* EXCERPTED DATA
= Beginning of Section =
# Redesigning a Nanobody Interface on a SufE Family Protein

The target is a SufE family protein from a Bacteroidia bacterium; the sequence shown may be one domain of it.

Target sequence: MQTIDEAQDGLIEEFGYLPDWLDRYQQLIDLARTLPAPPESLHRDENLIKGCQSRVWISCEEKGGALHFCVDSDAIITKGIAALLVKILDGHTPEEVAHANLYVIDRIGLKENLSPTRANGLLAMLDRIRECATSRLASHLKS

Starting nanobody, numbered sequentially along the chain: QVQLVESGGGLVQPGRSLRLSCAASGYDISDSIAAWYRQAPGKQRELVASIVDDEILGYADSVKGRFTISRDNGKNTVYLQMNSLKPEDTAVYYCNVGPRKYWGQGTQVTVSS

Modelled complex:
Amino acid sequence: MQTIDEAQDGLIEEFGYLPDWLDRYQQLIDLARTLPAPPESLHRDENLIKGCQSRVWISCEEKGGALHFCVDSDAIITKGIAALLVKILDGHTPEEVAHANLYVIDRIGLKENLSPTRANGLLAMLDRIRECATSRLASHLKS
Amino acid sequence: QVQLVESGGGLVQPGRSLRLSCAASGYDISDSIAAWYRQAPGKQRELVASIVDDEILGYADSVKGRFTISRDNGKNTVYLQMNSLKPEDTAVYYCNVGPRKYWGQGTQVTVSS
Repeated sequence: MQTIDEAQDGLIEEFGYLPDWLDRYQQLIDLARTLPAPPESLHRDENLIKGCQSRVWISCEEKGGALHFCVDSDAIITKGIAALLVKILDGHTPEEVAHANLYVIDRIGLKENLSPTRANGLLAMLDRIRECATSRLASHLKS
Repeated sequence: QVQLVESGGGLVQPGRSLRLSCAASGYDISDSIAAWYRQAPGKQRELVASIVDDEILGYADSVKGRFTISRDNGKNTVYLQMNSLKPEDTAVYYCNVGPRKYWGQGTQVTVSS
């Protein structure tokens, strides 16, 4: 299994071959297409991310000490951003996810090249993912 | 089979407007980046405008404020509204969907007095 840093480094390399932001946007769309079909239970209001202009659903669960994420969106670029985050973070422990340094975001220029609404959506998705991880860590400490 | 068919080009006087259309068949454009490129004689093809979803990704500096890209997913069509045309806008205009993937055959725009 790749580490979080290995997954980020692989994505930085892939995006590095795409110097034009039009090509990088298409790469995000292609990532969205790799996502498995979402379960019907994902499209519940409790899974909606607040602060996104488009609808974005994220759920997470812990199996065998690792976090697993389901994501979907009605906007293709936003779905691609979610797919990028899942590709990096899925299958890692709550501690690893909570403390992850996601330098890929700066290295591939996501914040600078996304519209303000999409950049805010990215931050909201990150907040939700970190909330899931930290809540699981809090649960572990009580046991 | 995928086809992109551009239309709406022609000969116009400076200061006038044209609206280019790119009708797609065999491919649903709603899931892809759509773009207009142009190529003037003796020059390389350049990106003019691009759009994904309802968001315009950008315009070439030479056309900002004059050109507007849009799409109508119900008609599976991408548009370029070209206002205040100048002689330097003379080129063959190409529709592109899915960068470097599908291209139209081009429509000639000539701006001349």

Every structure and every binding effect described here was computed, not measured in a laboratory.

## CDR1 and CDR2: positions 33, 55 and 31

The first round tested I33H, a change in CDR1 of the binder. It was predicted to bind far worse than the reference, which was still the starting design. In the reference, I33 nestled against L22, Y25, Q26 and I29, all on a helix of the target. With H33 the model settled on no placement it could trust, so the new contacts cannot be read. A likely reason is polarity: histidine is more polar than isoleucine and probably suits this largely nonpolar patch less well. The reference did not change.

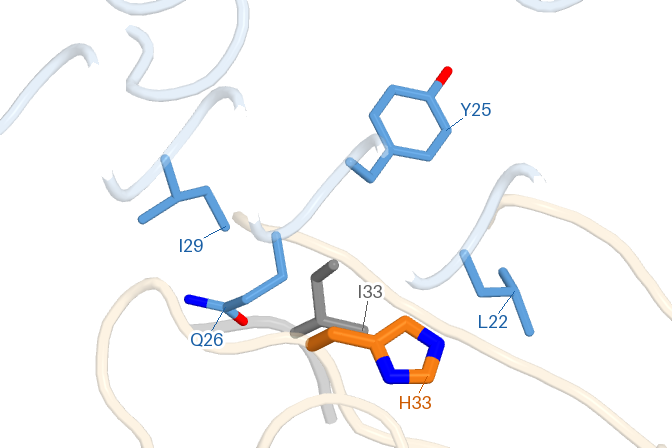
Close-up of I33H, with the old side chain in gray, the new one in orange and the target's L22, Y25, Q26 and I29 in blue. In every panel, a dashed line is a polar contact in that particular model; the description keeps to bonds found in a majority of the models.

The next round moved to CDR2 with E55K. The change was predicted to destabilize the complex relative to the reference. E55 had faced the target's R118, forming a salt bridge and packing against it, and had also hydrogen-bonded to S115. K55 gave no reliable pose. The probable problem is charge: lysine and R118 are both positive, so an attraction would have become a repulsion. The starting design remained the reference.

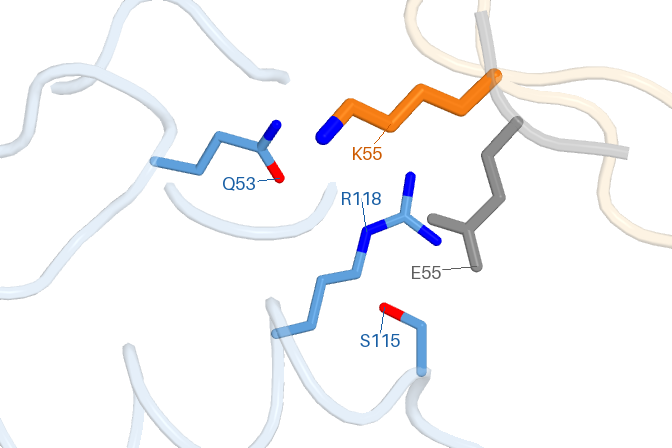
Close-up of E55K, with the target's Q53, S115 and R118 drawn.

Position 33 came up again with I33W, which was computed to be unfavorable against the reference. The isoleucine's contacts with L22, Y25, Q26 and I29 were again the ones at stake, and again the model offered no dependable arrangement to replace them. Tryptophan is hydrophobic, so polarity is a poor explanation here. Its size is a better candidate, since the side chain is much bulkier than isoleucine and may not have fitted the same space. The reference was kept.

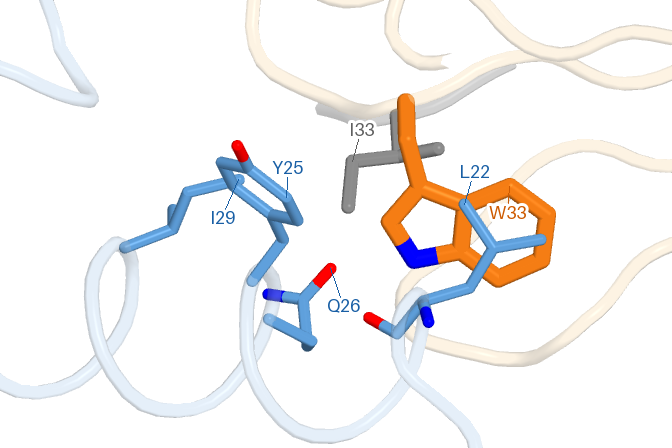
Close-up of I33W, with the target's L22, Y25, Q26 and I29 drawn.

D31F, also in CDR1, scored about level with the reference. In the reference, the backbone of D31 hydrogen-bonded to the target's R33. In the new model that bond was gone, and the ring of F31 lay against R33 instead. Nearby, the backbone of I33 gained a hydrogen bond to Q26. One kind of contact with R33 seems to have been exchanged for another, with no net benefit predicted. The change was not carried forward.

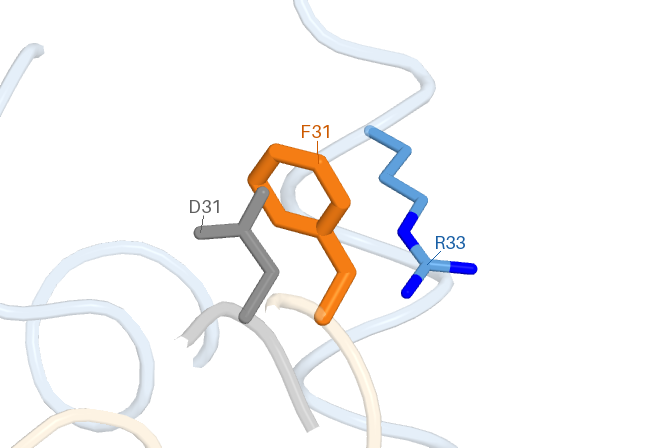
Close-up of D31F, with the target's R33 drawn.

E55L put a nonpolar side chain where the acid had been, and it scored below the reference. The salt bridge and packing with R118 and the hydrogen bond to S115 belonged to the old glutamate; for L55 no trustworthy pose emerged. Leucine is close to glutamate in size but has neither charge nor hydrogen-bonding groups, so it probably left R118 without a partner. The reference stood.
= End of Section =
* ACTIVITY
Pictures stay out; everything else in the entries is copied exactly.

* OUTPUT BELOW
# Redesigning a Nanobody Interface on a SufE Family Protein

The target is a SufE family protein from a Bacteroidia bacterium; the sequence shown may be one domain of it.

Target sequence: MQTIDEAQDGLIEEFGYLPDWLDRYQQLIDLARTLPAPPESLHRDENLIKGCQSRVWISCEEKGGALHFCVDSDAIITKGIAALLVKILDGHTPEEVAHANLYVIDRIGLKENLSPTRANGLLAMLDRIRECATSRLASHLKS

Starting nanobody, numbered sequentially along the chain: QVQLVESGGGLVQPGRSLRLSCAASGYDISDSIAAWYRQAPGKQRELVASIVDDEILGYADSVKGRFTISRDNGKNTVYLQMNSLKPEDTAVYYCNVGPRKYWGQGTQVTVSS

Modelled complex:
Amino acid sequence: MQTIDEAQDGLIEEFGYLPDWLDRYQQLIDLARTLPAPPESLHRDENLIKGCQSRVWISCEEKGGALHFCVDSDAIITKGIAALLVKILDGHTPEEVAHANLYVIDRIGLKENLSPTRANGLLAMLDRIRECATSRLASHLKS
Amino acid sequence: QVQLVESGGGLVQPGRSLRLSCAASGYDISDSIAAWYRQAPGKQRELVASIVDDEILGYADSVKGRFTISRDNGKNTVYLQMNSLKPEDTAVYYCNVGPRKYWGQGTQVTVSS
Repeated sequence: MQTIDEAQDGLIEEFGYLPDWLDRYQQLIDLARTLPAPPESLHRDENLIKGCQSRVWISCEEKGGALHFCVDSDAIITKGIAALLVKILDGHTPEEVAHANLYVIDRIGLKENLSPTRANGLLAMLDRIRECATSRLASHLKS
Repeated sequence: QVQLVESGGGLVQPGRSLRLSCAASGYDISDSIAAWYRQAPGKQRELVASIVDDEILGYADSVKGRFTISRDNGKNTVYLQMNSLKPEDTAVYYCNVGPRKYWGQGTQVTVSS
């Protein structure tokens, strides 16, 4: 299994071959297409991310000490951003996810090249993912 | 089979407007980046405008404020509204969907007095 840093480094390399932001946007769309079909239970209001202009659903669960994420969106670029985050973070422990340094975001220029609404959506998705991880860590400490 | 068919080009006087259309068949454009490129004689093809979803990704500096890209997913069509045309806008205009993937055959725009 790749580490979080290995997954980020692989994505930085892939995006590095795409110097034009039009090509990088298409790469995000292609990532969205790799996502498995979402379960019907994902499209519940409790899974909606607040602060996104488009609808974005994220759920997470812990199996065998690792976090697993389901994501979907009605906007293709936003779905691609979610797919990028899942590709990096899925299958890692709550501690690893909570403390992850996601330098890929700066290295591939996501914040600078996304519209303000999409950049805010990215931050909201990150907040939700970190909330899931930290809540699981809090649960572990009580046991 | 995928086809992109551009239309709406022609000969116009400076200061006038044209609206280019790119009708797609065999491919649903709603899931892809759509773009207009142009190529003037003796020059390389350049990106003019691009759009994904309802968001315009950008315009070439030479056309900002004059050109507007849009799409109508119900008609599976991408548009370029070209206002205040100048002689330097003379080129063959190409529709592109899915960068470097599908291209139209081009429509000639000539701006001349």

Every structure and every binding effect described here was computed, not measured in a laboratory.

## CDR1 and CDR2: positions 33, 55 and 31

The first round tested I33H, a change in CDR1 of the binder. It was predicted to bind far worse than the reference, which was still the starting design. In the reference, I33 nestled against L22, Y25, Q26 and I29, all on a helix of the target. With H33 the model settled on no placement it could trust, so the new contacts cannot be read. A likely reason is polarity: histidine is more polar than isoleucine and probably suits this largely nonpolar patch less well. The reference did not change.

Close-up of I33H, with the old side chain in gray, the new one in orange and the target's L22, Y25, Q26 and I29 in blue. In every panel, a dashed line is a polar contact in that particular model; the description keeps to bonds found in a majority of the models.

The next round moved to CDR2 with E55K. The change was predicted to destabilize the complex relative to the reference. E55 had faced the target's R118, forming a salt bridge and packing against it, and had also hydrogen-bonded to S115. K55 gave no reliable pose. The probable problem is charge: lysine and R118 are both positive, so an attraction would have become a repulsion. The starting design remained the reference.

Close-up of E55K, with the target's Q53, S115 and R118 drawn.

Position 33 came up again with I33W, which was computed to be unfavorable against the reference. The isoleucine's contacts with L22, Y25, Q26 and I29 were again the ones at stake, and again the model offered no dependable arrangement to replace them. Tryptophan is hydrophobic, so polarity is a poor explanation here. Its size is a better candidate, since the side chain is much bulkier than isoleucine and may not have fitted the same space. The reference was kept.

Close-up of I33W, with the target's L22, Y25, Q26 and I29 drawn.

D31F, also in CDR1, scored about level with the reference. In the reference, the backbone of D31 hydrogen-bonded to the target's R33. In the new model that bond was gone, and the ring of F31 lay against R33 instead. Nearby, the backbone of I33 gained a hydrogen bond to Q26. One kind of contact with R33 seems to have been exchanged for another, with no net benefit predicted. The change was not carried forward.

Close-up of D31F, with the target's R33 drawn.

E55L put a nonpolar side chain where the acid had been, and it scored below the reference. The salt bridge and packing with R118 and the hydrogen bond to S115 belonged to the old glutamate; for L55 no trustworthy pose emerged. Leucine is close to glutamate in size but has neither charge nor hydrogen-bonding groups, so it probably left R118 without a partner. The reference stood.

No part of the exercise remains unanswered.